Part of UNC’s clinical convalescent plasma program includes storing plasma with lower amounts of neutralizing antibodies to study what else about plasma might make it helpful in the fight against SARS-CoV-2 and other infectious diseases.

It isn’t clear when Bartelt and colleagues will have results from the clinical studies, but they need more donors — recovered COVID-19 patients who are willing to donate and be screened.

UNC is not the only academic medical center trying to answer these questions, which is good because getting sufficient data would be impossible for just one institution. But UNC’s project runs the gamut — basic science lab assays, clinical studies, and randomized controlled clinical trials to answer many questions as fast as possible.

Plus, the diversity of expertise — from the infectious disease researchers to the virologists — found at Carolina is unbeatable, Bartelt stresses. “None of this could happen without our entire UNC team’s full efforts every day, every week.”

Luther Bartelt is an assistant professor in the Department of Medicine with the UNC School of Medicine. David Margolis is a professor of medicine, microbiology and immunology, epidemiology in the Department of Medicine within the UNC School of Medicine. He holds a joint appointment at the UNC Gillings School of Global Public Health and is also director of the UNC HIV Cure Center.

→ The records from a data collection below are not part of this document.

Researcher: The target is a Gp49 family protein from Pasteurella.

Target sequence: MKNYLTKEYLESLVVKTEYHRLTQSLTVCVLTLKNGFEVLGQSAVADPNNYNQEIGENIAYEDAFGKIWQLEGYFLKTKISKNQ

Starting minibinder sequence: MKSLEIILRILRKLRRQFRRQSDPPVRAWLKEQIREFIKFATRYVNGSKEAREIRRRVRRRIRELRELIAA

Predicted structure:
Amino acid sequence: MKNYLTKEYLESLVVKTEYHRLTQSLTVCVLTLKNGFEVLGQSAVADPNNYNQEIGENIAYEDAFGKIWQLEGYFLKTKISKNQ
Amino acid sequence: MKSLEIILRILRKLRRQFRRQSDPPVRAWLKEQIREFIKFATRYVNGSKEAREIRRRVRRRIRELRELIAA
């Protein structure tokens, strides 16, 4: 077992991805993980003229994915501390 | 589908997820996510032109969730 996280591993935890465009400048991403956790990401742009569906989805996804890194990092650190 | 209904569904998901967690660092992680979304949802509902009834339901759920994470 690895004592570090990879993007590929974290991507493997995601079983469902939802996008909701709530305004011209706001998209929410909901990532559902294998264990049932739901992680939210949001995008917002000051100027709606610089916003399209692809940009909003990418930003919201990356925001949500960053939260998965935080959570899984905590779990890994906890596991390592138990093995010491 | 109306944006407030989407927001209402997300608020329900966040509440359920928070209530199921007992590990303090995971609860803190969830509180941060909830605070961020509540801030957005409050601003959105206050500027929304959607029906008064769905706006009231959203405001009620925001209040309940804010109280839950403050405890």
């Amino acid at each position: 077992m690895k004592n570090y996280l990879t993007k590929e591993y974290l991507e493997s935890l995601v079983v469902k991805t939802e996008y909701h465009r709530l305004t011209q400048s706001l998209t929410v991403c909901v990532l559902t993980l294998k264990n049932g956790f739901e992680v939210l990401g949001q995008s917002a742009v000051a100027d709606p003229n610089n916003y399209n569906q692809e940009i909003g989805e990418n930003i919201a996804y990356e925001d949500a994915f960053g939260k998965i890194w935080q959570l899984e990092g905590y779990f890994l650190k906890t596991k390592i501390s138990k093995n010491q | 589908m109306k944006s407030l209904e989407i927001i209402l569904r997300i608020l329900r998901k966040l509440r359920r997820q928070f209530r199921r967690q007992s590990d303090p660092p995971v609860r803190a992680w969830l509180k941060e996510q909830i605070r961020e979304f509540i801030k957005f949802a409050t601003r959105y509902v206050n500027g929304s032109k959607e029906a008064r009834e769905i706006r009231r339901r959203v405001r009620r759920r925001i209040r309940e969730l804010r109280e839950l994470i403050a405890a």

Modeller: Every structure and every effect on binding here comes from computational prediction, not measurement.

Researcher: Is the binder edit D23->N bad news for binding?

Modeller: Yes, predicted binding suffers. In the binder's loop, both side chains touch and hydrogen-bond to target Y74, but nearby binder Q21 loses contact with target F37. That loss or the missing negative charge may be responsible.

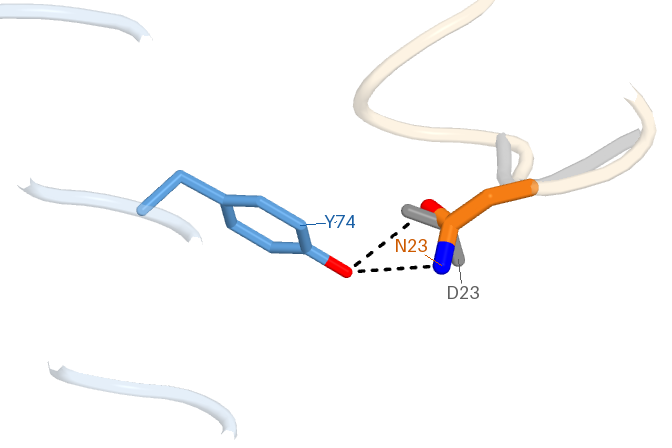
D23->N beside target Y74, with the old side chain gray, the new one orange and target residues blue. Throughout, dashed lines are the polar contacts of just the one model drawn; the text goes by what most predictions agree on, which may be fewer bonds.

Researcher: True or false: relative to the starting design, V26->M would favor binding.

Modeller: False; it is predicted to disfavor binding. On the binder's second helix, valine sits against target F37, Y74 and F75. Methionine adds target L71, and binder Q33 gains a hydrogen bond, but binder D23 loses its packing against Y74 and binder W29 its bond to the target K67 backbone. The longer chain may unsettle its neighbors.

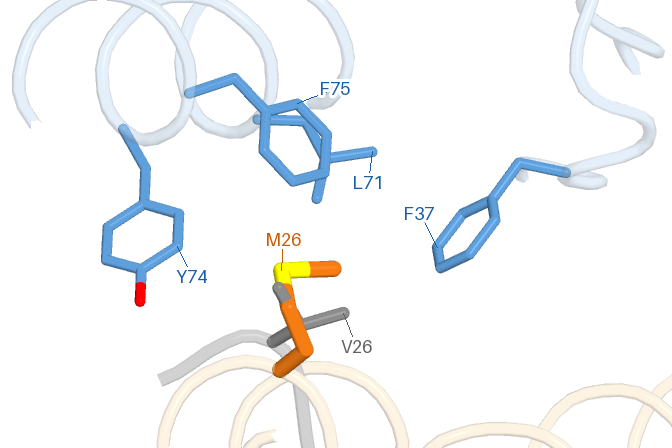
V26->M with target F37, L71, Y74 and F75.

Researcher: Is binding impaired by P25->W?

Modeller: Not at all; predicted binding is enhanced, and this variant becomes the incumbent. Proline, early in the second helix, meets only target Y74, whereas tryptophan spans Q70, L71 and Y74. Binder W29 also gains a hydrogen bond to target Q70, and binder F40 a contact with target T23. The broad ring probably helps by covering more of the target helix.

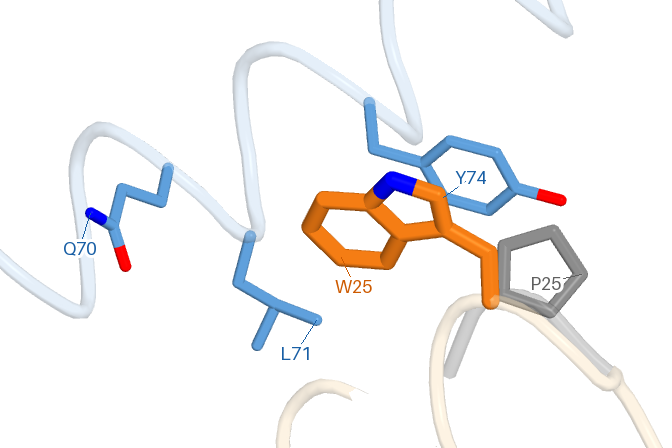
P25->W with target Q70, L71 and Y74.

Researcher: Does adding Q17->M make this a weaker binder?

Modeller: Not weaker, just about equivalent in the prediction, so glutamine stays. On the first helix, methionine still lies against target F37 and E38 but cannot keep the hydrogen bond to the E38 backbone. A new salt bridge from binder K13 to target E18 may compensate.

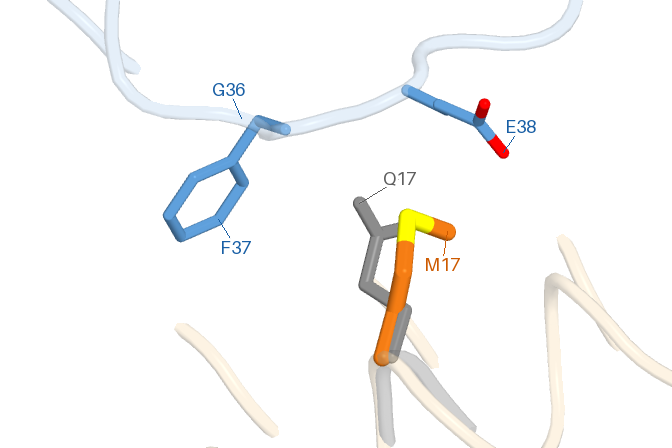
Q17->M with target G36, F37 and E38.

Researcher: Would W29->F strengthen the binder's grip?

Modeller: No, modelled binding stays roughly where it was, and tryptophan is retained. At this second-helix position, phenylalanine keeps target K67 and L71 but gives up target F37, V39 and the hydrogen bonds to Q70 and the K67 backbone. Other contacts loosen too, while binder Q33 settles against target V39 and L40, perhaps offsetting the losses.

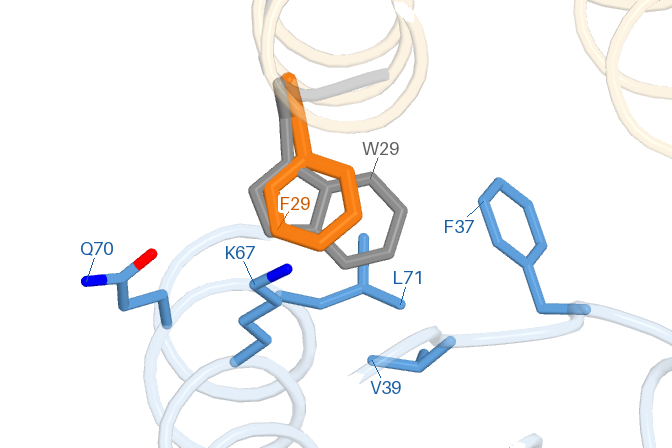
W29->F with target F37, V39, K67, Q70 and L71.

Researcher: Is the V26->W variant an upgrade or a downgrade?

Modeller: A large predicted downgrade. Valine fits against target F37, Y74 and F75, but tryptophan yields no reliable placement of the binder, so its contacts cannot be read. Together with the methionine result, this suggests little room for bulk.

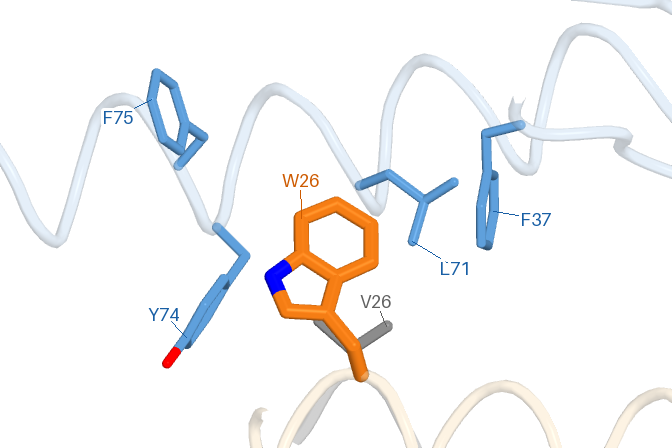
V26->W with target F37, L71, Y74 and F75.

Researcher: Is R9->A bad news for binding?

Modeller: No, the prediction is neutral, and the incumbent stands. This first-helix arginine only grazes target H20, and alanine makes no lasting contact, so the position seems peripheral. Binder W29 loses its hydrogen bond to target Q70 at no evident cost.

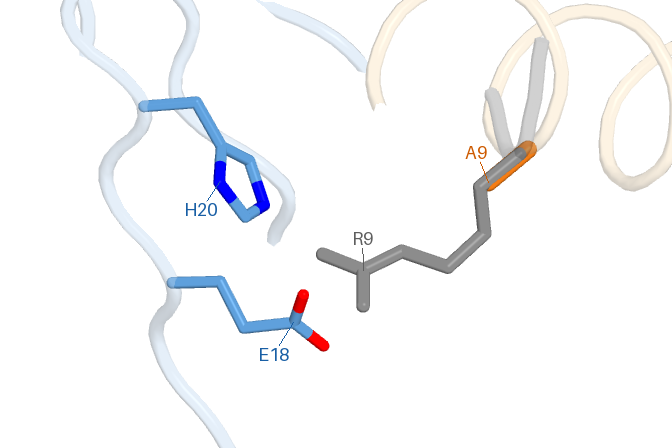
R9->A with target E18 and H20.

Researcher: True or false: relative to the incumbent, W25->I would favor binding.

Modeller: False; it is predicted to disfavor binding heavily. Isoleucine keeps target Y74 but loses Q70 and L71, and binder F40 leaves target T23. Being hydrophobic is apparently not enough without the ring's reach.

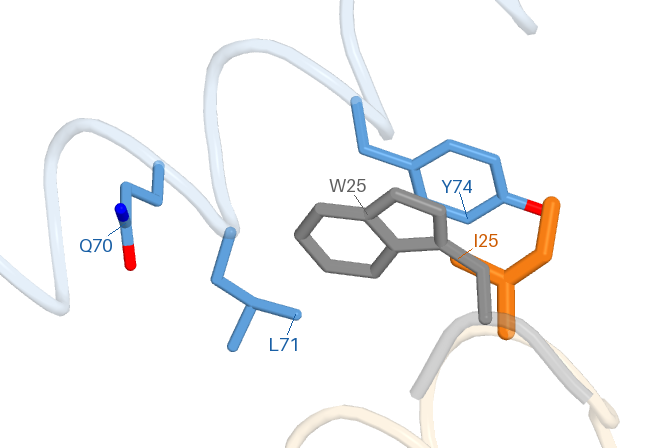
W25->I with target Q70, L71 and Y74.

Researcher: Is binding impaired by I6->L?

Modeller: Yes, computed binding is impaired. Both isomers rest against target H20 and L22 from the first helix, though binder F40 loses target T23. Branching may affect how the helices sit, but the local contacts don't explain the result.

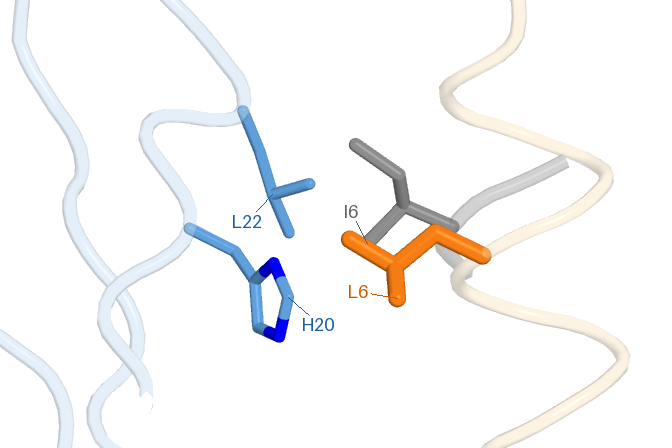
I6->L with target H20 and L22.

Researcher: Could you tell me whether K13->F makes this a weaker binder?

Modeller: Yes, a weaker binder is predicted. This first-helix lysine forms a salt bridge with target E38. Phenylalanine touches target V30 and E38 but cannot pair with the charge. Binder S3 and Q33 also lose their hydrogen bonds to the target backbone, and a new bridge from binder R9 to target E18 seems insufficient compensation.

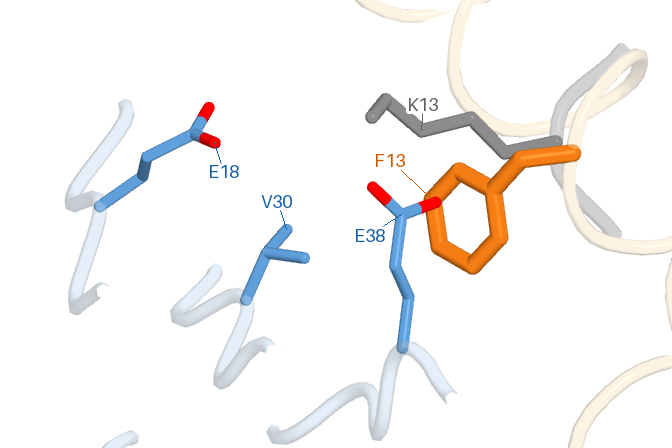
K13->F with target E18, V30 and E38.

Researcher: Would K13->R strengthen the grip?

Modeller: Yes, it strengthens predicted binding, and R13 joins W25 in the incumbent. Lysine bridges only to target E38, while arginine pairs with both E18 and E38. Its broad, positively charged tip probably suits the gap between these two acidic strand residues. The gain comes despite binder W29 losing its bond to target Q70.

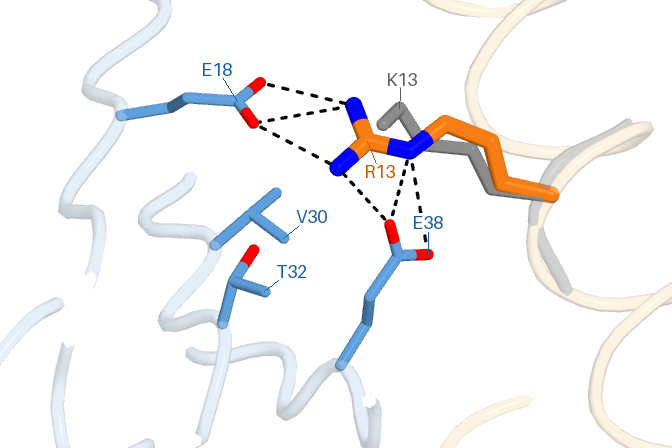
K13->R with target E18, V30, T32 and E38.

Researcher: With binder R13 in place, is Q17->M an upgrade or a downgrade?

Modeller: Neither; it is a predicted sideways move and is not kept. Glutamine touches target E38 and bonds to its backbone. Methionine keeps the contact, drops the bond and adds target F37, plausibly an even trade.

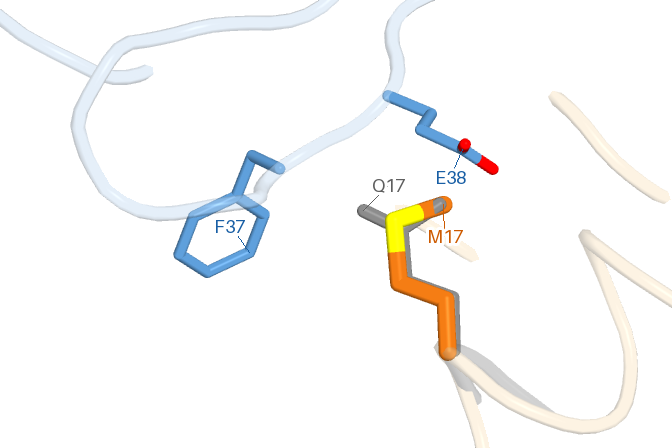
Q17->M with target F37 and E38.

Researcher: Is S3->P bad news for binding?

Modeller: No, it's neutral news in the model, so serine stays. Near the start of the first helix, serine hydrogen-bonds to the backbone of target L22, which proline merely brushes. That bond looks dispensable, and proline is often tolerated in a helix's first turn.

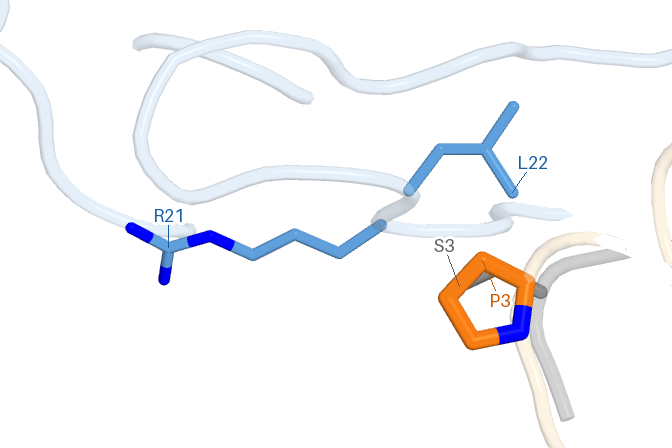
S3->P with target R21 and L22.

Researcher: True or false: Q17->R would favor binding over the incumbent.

Ralph Baric is the William R. Kenan Distinguished Professor of Epidemiology within the UNC Gillings School of Global Public Health, with a joint appointment in the UNC Department of Microbiology and Immunology within the UNC School of Medicine.

Aravinda de Silva is professor in the Department of Microbiology and Immunology within the UNC School of Medicine. Prem Lakshmanane is a research assistant professor in the Department of Microbiology and Immunology within the UNC School of Medicine. Alena Markmann is a clinical fellow in the Division of Infectious Diseases within the UNC School of Medicine.